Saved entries
==*==
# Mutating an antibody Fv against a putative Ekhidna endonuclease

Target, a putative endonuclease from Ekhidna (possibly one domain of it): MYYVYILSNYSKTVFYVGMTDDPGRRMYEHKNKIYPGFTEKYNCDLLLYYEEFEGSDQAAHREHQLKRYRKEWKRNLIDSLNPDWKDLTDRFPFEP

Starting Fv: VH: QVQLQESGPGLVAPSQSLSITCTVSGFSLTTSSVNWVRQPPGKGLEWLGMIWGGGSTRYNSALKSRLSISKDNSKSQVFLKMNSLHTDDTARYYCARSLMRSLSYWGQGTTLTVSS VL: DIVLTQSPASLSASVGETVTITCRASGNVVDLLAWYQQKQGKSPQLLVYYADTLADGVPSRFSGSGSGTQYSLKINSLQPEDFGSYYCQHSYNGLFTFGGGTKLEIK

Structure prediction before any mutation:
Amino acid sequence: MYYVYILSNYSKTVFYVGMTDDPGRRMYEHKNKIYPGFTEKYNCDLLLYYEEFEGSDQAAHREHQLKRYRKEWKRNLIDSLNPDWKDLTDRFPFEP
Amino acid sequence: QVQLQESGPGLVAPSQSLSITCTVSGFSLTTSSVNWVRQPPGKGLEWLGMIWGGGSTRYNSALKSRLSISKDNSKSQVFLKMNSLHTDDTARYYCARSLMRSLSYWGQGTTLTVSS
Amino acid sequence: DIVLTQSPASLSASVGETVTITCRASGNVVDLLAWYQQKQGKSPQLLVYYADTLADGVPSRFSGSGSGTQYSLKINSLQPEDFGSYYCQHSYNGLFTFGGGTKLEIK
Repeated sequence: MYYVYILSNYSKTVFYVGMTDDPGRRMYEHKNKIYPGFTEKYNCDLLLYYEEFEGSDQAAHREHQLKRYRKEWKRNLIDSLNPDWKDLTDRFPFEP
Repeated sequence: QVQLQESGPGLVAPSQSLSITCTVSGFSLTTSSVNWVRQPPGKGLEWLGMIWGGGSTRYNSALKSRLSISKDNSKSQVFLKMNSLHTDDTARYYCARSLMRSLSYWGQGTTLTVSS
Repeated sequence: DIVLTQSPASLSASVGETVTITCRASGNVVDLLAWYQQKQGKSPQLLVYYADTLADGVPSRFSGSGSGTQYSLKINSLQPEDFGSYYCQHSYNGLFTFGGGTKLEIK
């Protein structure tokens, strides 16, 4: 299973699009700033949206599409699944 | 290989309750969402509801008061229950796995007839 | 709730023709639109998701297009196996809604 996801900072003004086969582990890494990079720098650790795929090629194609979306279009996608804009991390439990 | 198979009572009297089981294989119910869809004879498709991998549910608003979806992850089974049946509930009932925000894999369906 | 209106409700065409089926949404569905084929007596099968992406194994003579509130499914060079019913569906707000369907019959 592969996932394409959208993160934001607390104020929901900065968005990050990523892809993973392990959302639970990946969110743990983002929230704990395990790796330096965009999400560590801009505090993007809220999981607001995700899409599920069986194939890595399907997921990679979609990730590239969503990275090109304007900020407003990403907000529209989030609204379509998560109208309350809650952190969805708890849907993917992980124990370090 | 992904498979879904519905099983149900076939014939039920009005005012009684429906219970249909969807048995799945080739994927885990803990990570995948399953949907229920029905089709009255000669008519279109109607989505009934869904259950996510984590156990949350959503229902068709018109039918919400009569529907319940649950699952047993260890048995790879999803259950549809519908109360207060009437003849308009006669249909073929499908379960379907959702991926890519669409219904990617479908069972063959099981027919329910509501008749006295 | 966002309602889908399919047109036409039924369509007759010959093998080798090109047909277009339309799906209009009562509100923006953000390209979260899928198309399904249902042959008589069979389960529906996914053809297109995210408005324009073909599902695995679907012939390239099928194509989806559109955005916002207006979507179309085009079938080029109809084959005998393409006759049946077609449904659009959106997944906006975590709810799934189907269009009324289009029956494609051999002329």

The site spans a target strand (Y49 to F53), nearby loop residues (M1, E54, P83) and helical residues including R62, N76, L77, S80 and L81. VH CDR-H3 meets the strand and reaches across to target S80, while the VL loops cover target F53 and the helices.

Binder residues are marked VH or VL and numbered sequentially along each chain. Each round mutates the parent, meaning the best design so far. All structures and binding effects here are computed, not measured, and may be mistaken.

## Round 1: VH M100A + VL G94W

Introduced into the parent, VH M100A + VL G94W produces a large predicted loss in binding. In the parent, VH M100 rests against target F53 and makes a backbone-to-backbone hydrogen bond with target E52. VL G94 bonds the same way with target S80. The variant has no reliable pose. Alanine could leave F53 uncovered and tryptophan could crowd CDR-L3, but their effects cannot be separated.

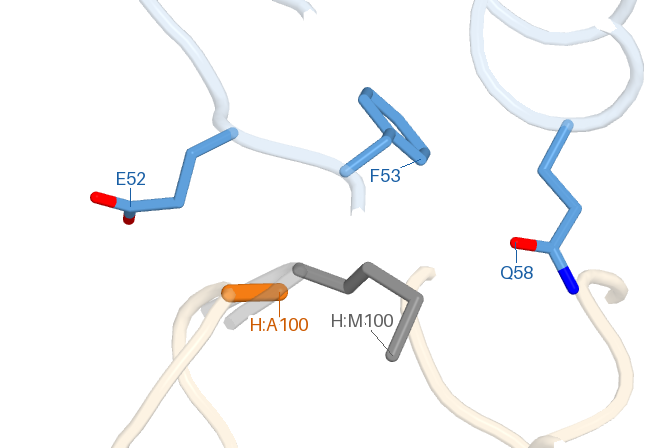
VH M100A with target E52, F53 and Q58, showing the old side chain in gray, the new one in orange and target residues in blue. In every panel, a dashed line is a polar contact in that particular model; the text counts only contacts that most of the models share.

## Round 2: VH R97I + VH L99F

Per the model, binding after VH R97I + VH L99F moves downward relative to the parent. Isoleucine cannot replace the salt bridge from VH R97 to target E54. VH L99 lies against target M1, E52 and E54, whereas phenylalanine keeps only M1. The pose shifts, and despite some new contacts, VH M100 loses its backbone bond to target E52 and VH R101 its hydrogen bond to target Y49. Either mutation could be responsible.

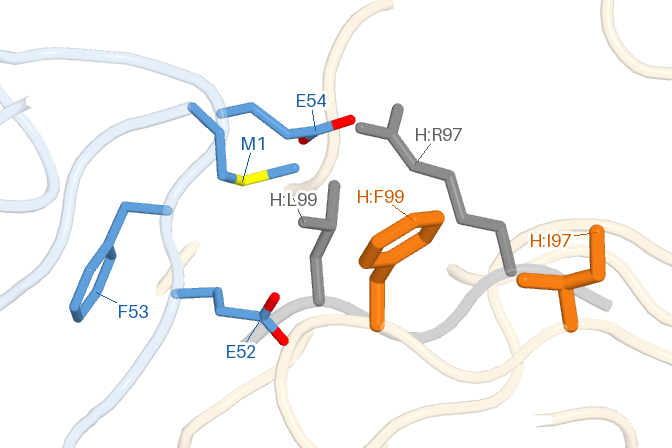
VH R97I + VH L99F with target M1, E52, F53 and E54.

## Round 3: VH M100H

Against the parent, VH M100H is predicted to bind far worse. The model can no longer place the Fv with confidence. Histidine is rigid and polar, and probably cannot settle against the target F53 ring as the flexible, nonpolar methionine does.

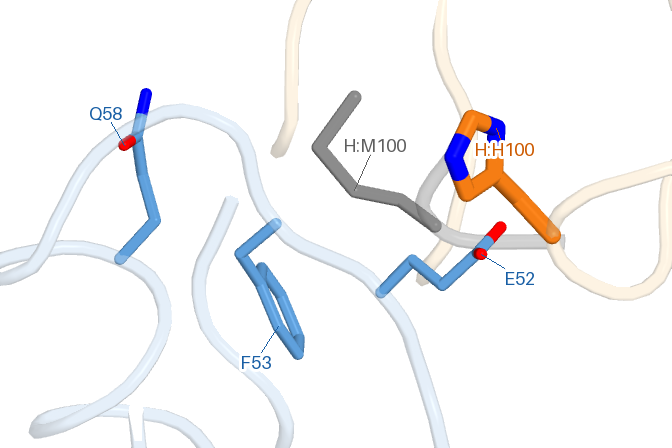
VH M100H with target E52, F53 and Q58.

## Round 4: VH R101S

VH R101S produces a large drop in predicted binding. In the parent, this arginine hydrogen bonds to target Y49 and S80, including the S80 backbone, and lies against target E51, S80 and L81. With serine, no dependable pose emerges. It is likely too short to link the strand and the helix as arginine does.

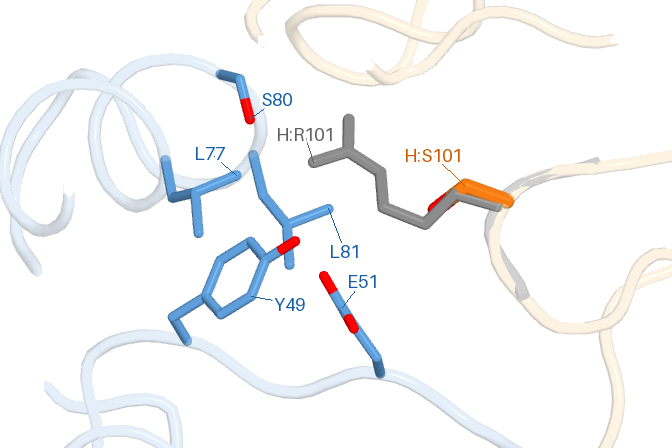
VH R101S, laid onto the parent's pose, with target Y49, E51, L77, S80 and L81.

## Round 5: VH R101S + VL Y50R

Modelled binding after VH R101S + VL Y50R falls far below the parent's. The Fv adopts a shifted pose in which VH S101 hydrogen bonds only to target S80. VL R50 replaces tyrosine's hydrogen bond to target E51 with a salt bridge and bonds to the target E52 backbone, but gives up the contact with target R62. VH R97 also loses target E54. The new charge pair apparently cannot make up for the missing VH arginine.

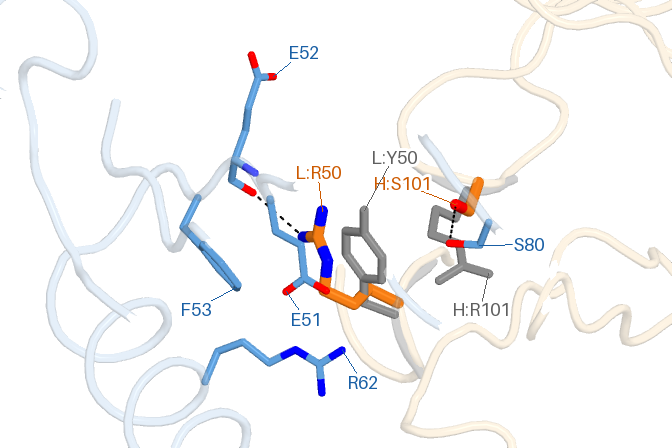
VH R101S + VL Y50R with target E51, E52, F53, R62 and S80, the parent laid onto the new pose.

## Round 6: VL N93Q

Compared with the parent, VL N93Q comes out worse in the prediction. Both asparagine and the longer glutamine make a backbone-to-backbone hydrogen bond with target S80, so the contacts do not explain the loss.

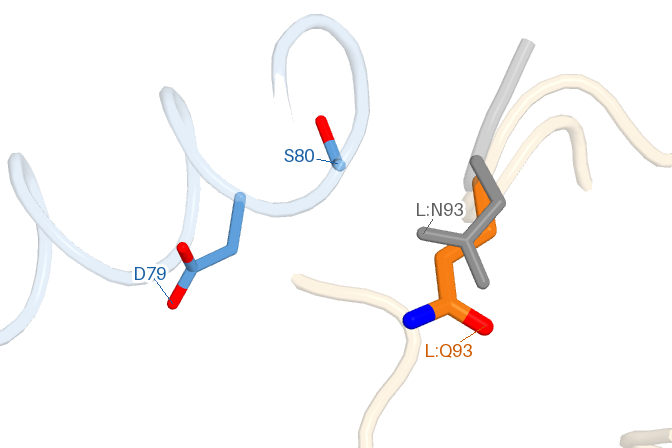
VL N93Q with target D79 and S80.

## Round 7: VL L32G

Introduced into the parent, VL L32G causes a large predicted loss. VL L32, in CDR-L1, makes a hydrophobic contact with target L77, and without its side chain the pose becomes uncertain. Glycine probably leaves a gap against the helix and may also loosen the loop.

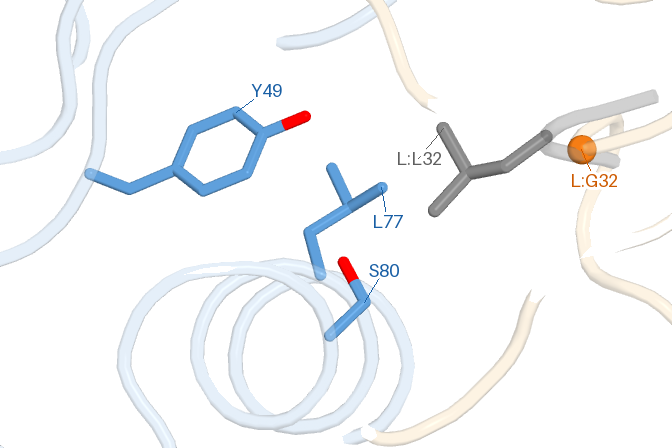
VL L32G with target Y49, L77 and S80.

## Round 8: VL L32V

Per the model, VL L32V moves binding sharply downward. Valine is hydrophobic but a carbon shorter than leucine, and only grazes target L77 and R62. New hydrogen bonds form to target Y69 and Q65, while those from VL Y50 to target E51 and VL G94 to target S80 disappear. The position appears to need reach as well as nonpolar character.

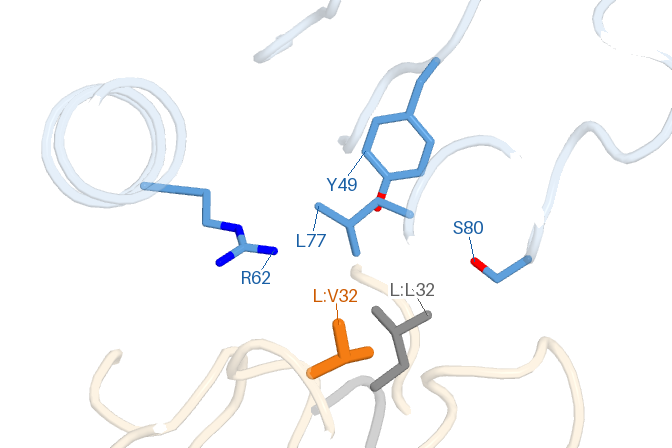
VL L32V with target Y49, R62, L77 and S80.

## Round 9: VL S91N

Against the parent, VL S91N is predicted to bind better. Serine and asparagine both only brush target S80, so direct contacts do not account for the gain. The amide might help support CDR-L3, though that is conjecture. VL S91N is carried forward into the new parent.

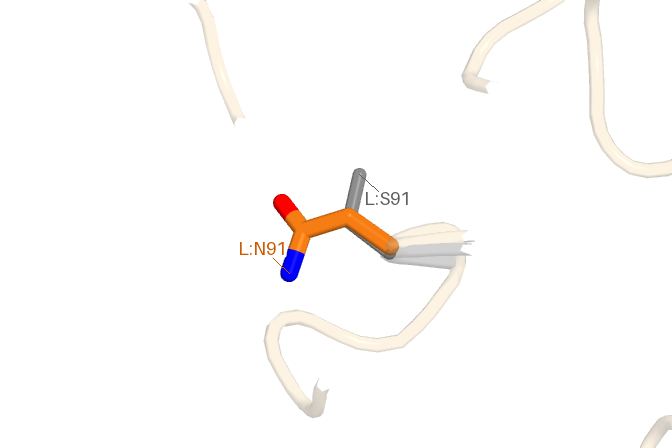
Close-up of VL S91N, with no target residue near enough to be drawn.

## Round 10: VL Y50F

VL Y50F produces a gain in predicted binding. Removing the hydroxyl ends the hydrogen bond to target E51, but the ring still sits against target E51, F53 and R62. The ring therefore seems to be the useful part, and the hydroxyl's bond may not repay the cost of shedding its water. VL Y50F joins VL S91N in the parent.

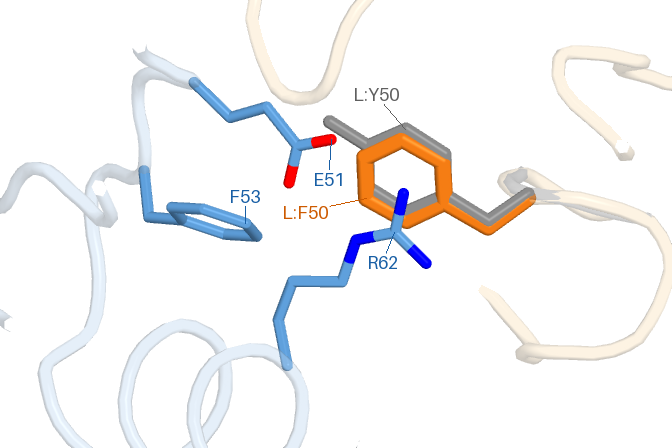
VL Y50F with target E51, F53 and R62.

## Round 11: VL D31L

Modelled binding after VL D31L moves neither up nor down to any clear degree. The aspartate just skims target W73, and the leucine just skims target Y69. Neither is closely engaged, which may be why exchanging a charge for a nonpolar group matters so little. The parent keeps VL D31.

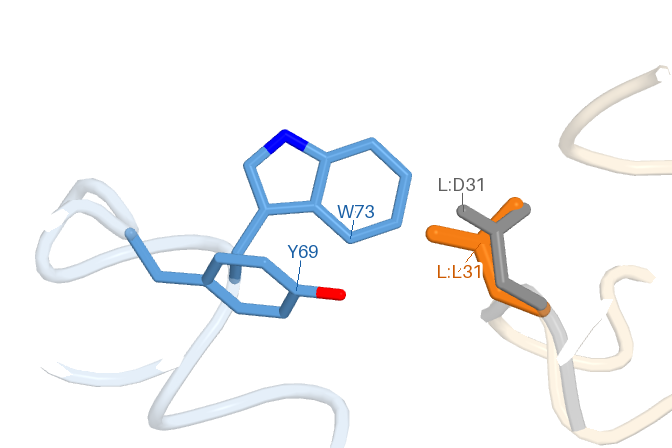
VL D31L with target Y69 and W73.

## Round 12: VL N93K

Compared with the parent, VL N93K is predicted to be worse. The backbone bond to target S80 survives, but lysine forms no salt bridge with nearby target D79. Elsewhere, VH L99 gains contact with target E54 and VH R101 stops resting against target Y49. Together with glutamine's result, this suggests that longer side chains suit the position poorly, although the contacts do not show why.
==*==
### Instructions for the task:
Range to copy from the records above: the line containing "Compared with the parent, VL N93Q" to the line containing "## Round 7: VL L32G", both included. Output those lines exactly and only those, skipping pictures.

### Result:
Compared with the parent, VL N93Q comes out worse in the prediction. Both asparagine and the longer glutamine make a backbone-to-backbone hydrogen bond with target S80, so the contacts do not explain the loss.

VL N93Q with target D79 and S80.

## Round 7: VL L32G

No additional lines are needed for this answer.